[Form 4] Alphabet Inc. Insider Trading Activity
Philipp Schindler, SVP and Chief Business Officer of Alphabet Inc. (GOOGL), reported changes in his beneficial ownership on 09/15/2025. The filing shows acquisitions of Class C Google Stock Units (GSUs) in connection with dividend equivalents (DEUs) that accrued and were distributed on September 15, 2025. The Form 4 lists three GSU-related acquisitions that increase reported holdings to 36,284, 72,932, and 114,985 GSUs respectively, and also reports beneficial ownership of 728,937 shares of Class C capital stock. The filing includes detailed vesting schedules for the GSUs and notes that DEUs vest on the same schedule as the underlying GSUs.

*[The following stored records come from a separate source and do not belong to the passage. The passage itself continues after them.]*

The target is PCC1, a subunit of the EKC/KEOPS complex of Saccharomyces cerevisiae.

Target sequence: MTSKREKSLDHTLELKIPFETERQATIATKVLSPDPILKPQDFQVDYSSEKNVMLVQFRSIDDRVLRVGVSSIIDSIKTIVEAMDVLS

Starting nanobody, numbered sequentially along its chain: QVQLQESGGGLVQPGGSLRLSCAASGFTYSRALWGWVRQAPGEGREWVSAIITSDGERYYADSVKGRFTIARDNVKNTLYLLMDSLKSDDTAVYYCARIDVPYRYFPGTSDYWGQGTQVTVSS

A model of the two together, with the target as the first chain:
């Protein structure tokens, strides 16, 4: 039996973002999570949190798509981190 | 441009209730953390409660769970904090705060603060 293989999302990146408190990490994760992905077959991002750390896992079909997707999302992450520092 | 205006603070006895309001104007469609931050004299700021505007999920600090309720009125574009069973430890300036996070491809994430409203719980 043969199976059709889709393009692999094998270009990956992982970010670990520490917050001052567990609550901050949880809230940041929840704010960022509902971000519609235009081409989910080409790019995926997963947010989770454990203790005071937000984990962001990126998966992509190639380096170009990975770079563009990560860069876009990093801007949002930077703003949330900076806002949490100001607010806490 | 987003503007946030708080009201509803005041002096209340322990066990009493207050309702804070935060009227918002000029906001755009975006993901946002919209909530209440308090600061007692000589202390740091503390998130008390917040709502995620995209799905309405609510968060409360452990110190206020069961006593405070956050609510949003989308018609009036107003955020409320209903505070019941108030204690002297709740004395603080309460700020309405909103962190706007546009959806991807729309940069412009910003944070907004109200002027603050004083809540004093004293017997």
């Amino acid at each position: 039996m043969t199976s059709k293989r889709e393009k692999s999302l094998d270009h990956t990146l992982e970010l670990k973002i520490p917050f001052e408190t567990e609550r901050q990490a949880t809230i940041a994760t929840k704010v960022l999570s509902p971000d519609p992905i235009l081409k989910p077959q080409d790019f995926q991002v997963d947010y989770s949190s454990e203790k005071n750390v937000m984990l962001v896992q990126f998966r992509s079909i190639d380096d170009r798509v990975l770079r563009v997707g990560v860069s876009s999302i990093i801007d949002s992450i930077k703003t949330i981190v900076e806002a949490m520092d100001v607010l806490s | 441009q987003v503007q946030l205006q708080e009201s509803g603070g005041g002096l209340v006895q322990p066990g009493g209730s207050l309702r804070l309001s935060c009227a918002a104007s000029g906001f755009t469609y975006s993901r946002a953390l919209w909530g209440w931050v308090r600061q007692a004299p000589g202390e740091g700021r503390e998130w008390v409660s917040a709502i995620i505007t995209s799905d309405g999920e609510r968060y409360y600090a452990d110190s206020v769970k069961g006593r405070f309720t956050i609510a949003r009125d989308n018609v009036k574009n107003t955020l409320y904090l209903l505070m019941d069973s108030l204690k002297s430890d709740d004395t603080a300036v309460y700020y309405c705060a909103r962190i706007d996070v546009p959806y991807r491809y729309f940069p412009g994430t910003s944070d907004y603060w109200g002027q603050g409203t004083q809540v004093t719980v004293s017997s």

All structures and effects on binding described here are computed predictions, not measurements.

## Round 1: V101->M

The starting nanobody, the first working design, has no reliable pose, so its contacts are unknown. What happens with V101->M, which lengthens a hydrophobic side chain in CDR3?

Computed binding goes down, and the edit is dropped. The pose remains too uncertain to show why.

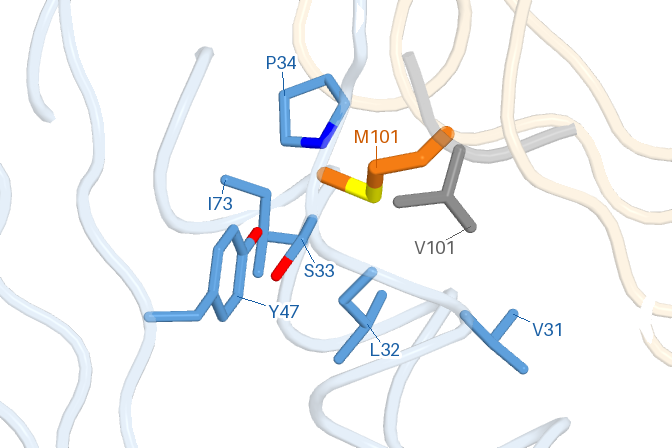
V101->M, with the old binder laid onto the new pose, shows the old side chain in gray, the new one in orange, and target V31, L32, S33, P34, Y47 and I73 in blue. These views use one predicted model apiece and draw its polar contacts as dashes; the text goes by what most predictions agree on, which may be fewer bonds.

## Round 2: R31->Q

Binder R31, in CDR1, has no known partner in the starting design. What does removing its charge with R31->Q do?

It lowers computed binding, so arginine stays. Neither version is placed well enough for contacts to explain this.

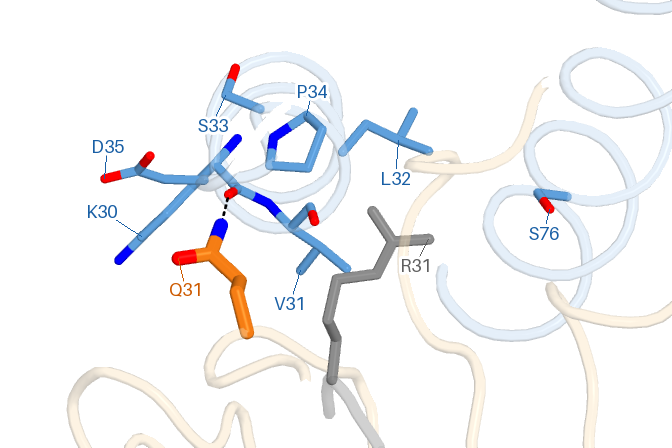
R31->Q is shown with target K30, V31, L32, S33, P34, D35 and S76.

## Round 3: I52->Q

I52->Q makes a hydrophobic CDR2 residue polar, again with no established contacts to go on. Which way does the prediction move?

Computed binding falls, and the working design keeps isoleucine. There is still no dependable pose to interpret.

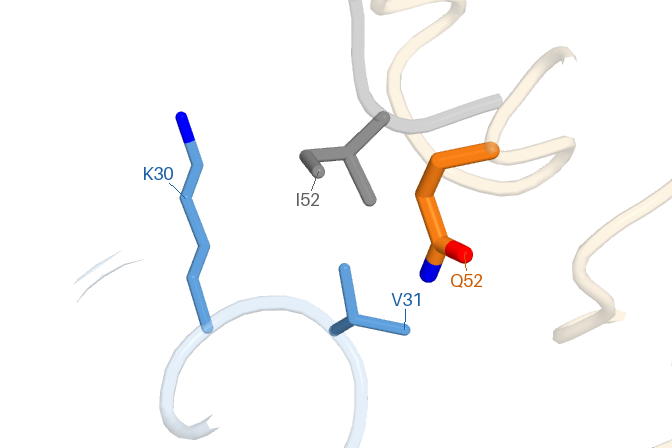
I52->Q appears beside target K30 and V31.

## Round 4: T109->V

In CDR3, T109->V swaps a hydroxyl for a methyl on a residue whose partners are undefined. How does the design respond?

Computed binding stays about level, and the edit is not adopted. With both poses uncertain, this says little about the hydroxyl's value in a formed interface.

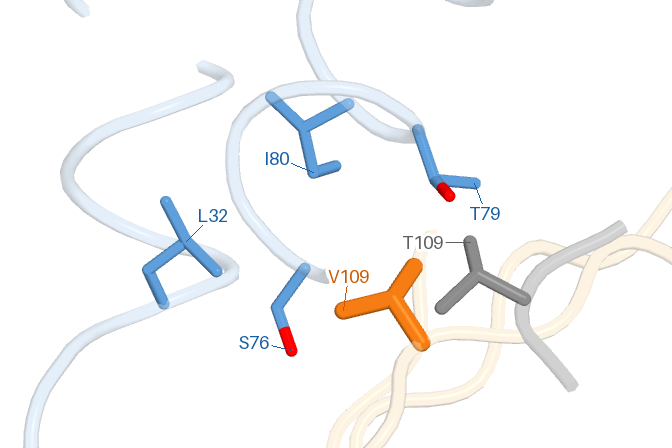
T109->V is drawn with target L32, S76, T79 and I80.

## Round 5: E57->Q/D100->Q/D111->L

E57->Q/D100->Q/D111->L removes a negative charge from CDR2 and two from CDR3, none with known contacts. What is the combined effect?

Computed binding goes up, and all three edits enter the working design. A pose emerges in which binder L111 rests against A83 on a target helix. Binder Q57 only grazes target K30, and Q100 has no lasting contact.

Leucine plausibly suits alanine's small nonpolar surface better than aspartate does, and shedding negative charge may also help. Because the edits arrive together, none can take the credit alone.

- Increased reported equity holdings via dividend equivalent units and GSUs recorded on 09/15/2025
- Clear vesting schedules disclosed for the GSUs and DEUs, including specific vesting dates and cadence
- Detailed explanation that DEUs vest on the same schedule as the underlying GSUs
- None.
Insights
TL;DR: Routine insider accruals and vesting activity increased reported GSU holdings; no cash trades or dispositions reported.
The Form 4 documents dividend-equivalent units credited to an executive's outstanding equity awards and subsequent increases in beneficially reported GSUs on 09/15/2025. These are non-cash accruals tied to a declared cash dividend and follow predefined vesting schedules. The filing does not show any open-market purchases or sales of underlying shares, only award-related accruals and existing direct holdings of Class C capital stock. For investors, this is a non-transactional ownership update reflecting compensation mechanics rather than directional trading by management.
TL;DR: Disclosure aligns with standard executive compensation reporting; vesting schedules and DEU treatment are clearly disclosed.
The report provides required transparency on grant-related equity accruals and vesting schedules for a senior officer. It specifies how DEUs convert into Class C shares upon vesting and enumerates the vesting cadence across multiple grants. This level of detail supports governance best practices for disclosure of executive equity compensation and does not indicate unexpected amendments or departures from standard award terms.